▶ _Requirement_
Please copy the lines below, exactly as they are, from the one with "Checked in silico, R63W" through the one with "## T46V and G53K", and leave out the pictures.
• • • • •
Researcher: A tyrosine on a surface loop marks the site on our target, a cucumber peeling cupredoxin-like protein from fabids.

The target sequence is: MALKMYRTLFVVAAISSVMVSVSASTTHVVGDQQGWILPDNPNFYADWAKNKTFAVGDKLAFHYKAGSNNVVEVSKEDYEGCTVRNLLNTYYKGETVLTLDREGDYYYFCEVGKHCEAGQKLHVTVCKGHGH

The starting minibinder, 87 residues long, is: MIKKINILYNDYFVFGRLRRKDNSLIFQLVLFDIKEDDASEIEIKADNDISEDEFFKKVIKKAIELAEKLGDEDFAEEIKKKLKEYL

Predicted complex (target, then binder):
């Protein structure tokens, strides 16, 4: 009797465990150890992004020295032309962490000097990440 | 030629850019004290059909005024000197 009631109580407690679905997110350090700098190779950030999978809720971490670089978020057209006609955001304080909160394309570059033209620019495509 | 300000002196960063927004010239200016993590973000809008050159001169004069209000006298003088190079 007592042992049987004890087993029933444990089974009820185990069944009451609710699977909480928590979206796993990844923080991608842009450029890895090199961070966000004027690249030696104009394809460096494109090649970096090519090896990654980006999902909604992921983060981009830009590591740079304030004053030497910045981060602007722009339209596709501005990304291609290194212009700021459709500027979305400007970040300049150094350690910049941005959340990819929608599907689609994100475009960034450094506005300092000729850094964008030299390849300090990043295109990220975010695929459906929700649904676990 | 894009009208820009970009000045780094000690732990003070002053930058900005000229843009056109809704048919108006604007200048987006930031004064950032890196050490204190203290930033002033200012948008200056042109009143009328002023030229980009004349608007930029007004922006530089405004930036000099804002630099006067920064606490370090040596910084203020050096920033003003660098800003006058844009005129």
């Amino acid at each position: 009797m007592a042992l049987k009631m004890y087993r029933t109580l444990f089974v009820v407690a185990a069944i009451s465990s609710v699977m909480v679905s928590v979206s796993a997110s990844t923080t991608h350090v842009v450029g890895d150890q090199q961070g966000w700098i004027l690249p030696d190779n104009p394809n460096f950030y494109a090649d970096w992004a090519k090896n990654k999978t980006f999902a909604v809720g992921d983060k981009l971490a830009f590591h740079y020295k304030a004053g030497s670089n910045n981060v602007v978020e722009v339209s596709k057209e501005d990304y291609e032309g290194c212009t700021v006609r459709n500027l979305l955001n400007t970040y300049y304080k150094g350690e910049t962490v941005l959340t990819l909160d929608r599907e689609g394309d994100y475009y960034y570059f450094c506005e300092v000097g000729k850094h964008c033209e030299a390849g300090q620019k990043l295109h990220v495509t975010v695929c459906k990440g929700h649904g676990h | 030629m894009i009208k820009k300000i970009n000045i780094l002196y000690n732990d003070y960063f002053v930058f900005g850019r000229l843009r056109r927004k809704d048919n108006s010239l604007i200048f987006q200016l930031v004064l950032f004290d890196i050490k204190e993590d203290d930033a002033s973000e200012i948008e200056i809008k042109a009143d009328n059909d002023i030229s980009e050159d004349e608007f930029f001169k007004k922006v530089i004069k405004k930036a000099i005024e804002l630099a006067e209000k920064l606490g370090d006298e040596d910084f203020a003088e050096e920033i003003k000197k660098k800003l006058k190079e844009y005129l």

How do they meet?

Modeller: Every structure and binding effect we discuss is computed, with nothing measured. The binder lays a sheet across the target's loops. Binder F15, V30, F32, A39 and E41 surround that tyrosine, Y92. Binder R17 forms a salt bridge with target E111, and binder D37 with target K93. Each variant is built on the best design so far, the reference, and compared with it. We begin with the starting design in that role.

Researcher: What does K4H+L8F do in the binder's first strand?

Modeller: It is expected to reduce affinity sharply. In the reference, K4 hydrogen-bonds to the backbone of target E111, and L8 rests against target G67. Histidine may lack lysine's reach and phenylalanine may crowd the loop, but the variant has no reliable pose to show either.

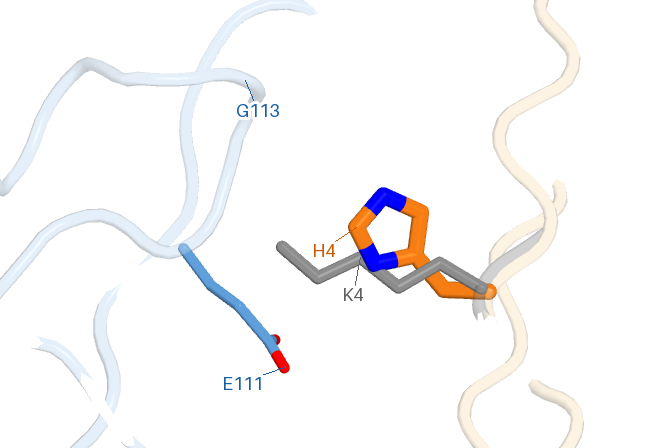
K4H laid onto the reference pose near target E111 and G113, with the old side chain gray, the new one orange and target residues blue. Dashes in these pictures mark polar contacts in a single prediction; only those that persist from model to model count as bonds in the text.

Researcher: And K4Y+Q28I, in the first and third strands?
• • • • •
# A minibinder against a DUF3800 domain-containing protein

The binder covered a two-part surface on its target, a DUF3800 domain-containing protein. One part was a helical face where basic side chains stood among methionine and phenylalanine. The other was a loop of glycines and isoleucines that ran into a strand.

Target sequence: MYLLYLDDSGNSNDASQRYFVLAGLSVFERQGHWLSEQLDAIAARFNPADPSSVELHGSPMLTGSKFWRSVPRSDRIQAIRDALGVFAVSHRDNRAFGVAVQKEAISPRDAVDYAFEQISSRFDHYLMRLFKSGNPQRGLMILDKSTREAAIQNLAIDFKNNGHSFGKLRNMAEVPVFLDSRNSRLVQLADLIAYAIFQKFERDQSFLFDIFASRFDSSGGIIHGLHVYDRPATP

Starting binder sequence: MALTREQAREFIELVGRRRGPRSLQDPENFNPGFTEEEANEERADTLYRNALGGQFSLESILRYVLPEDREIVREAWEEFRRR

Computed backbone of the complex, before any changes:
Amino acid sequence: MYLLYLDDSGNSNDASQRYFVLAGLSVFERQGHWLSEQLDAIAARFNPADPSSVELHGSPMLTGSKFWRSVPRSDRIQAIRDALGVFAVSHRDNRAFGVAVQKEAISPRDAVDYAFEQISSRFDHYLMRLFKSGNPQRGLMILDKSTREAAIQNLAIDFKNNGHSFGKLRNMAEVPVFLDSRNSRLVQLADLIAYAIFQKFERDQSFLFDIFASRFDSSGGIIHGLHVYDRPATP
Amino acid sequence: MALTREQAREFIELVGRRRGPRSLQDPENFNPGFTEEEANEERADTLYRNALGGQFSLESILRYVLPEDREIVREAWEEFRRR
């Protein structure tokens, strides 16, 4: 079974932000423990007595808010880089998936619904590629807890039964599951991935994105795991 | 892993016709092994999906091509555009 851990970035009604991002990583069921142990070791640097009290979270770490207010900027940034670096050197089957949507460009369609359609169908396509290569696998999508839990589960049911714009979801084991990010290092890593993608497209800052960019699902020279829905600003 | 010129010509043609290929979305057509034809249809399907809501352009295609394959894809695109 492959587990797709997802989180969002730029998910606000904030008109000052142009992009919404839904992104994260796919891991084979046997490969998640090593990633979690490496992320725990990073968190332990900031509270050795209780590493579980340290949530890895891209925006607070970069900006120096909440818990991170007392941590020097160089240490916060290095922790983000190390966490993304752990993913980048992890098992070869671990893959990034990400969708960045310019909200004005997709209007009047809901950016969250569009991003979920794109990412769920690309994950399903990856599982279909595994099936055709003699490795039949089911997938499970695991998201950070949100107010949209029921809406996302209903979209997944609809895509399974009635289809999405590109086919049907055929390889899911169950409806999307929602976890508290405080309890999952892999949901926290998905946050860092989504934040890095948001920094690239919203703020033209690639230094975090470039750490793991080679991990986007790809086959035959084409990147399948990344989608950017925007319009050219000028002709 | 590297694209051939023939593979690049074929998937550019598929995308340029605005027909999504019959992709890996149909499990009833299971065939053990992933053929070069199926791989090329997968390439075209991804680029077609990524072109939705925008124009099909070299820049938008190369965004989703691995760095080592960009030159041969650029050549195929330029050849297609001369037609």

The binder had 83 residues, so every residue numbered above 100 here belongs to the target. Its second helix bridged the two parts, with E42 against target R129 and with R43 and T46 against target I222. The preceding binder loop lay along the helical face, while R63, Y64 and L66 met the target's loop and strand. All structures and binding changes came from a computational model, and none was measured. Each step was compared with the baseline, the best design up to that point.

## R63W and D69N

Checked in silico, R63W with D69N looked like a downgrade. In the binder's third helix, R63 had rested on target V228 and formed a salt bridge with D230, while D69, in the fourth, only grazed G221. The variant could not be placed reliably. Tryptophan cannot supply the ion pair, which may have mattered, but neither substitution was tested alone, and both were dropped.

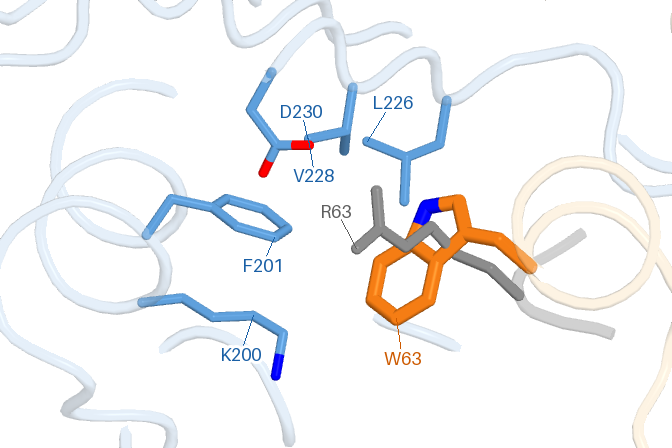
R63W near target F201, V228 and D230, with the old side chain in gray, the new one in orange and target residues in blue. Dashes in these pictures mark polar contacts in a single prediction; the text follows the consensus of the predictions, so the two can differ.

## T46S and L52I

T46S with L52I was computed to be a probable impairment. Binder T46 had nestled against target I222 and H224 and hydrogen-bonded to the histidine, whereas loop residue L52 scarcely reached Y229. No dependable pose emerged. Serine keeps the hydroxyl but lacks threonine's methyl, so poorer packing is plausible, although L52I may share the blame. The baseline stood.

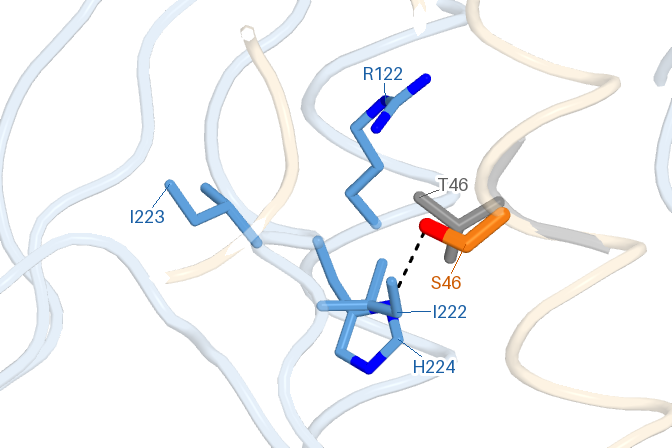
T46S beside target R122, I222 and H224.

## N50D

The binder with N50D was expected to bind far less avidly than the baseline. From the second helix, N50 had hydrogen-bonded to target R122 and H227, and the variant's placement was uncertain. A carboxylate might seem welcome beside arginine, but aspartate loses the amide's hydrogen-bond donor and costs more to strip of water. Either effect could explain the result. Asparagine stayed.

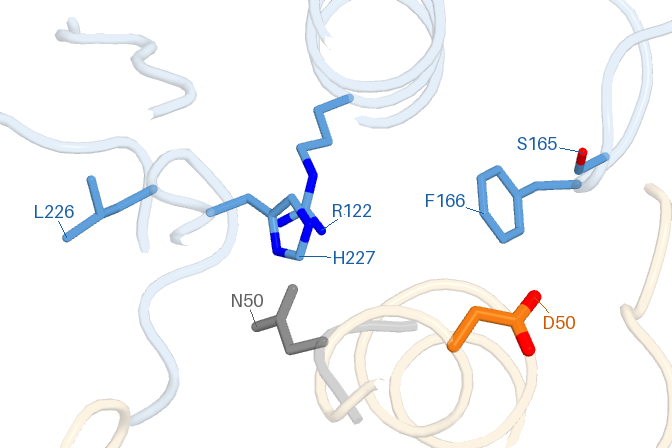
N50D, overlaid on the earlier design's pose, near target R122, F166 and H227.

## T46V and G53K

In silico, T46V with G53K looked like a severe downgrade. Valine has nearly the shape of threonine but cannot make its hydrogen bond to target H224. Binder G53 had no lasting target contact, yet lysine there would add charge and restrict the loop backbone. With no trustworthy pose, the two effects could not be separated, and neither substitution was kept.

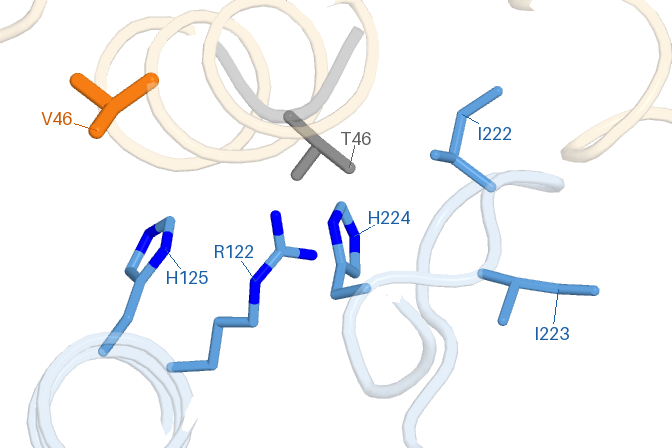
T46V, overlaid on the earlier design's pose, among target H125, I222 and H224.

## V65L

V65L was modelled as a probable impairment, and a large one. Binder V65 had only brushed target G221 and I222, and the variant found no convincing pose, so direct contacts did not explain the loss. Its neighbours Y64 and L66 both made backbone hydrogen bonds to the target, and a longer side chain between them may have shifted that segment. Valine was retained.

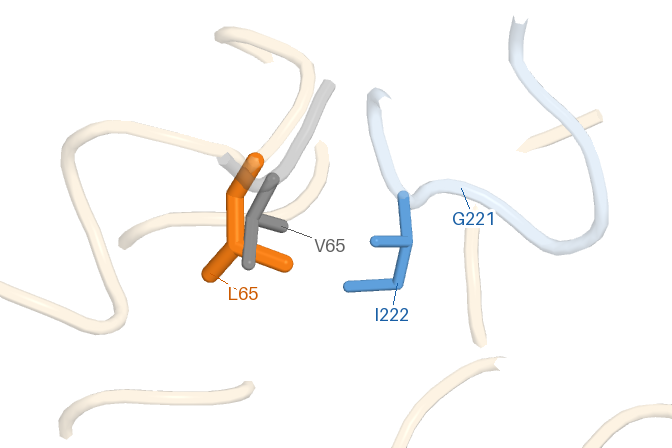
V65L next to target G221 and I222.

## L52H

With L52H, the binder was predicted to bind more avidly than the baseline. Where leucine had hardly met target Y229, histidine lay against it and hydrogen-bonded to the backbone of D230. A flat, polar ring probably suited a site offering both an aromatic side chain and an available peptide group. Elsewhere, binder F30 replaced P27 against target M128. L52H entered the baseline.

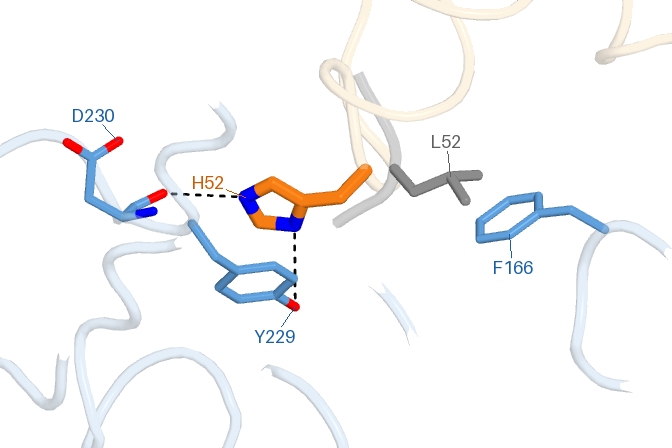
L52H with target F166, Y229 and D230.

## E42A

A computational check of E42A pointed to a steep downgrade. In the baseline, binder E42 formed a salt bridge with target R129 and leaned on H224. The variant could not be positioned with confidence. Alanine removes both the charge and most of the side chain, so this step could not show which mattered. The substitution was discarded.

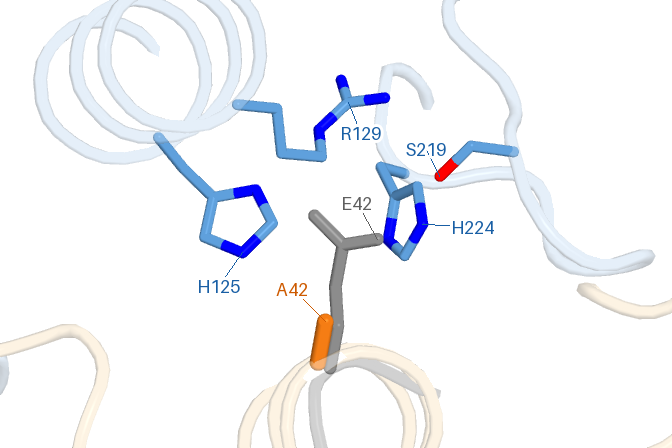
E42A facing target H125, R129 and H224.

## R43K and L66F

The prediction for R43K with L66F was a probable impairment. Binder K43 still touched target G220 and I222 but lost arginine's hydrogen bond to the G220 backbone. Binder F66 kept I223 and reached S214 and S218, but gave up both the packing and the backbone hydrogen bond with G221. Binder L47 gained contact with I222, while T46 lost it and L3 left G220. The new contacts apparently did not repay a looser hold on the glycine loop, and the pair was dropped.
• • • • •
▶ _Solution for this task_
Checked in silico, R63W with D69N looked like a downgrade. In the binder's third helix, R63 had rested on target V228 and formed a salt bridge with D230, while D69, in the fourth, only grazed G221. The variant could not be placed reliably. Tryptophan cannot supply the ion pair, which may have mattered, but neither substitution was tested alone, and both were dropped.

R63W near target F201, V228 and D230, with the old side chain in gray, the new one in orange and target residues in blue. Dashes in these pictures mark polar contacts in a single prediction; the text follows the consensus of the predictions, so the two can differ.

## T46S and L52I

T46S with L52I was computed to be a probable impairment. Binder T46 had nestled against target I222 and H224 and hydrogen-bonded to the histidine, whereas loop residue L52 scarcely reached Y229. No dependable pose emerged. Serine keeps the hydroxyl but lacks threonine's methyl, so poorer packing is plausible, although L52I may share the blame. The baseline stood.

T46S beside target R122, I222 and H224.

## N50D

The binder with N50D was expected to bind far less avidly than the baseline. From the second helix, N50 had hydrogen-bonded to target R122 and H227, and the variant's placement was uncertain. A carboxylate might seem welcome beside arginine, but aspartate loses the amide's hydrogen-bond donor and costs more to strip of water. Either effect could explain the result. Asparagine stayed.

N50D, overlaid on the earlier design's pose, near target R122, F166 and H227.

## T46V and G53K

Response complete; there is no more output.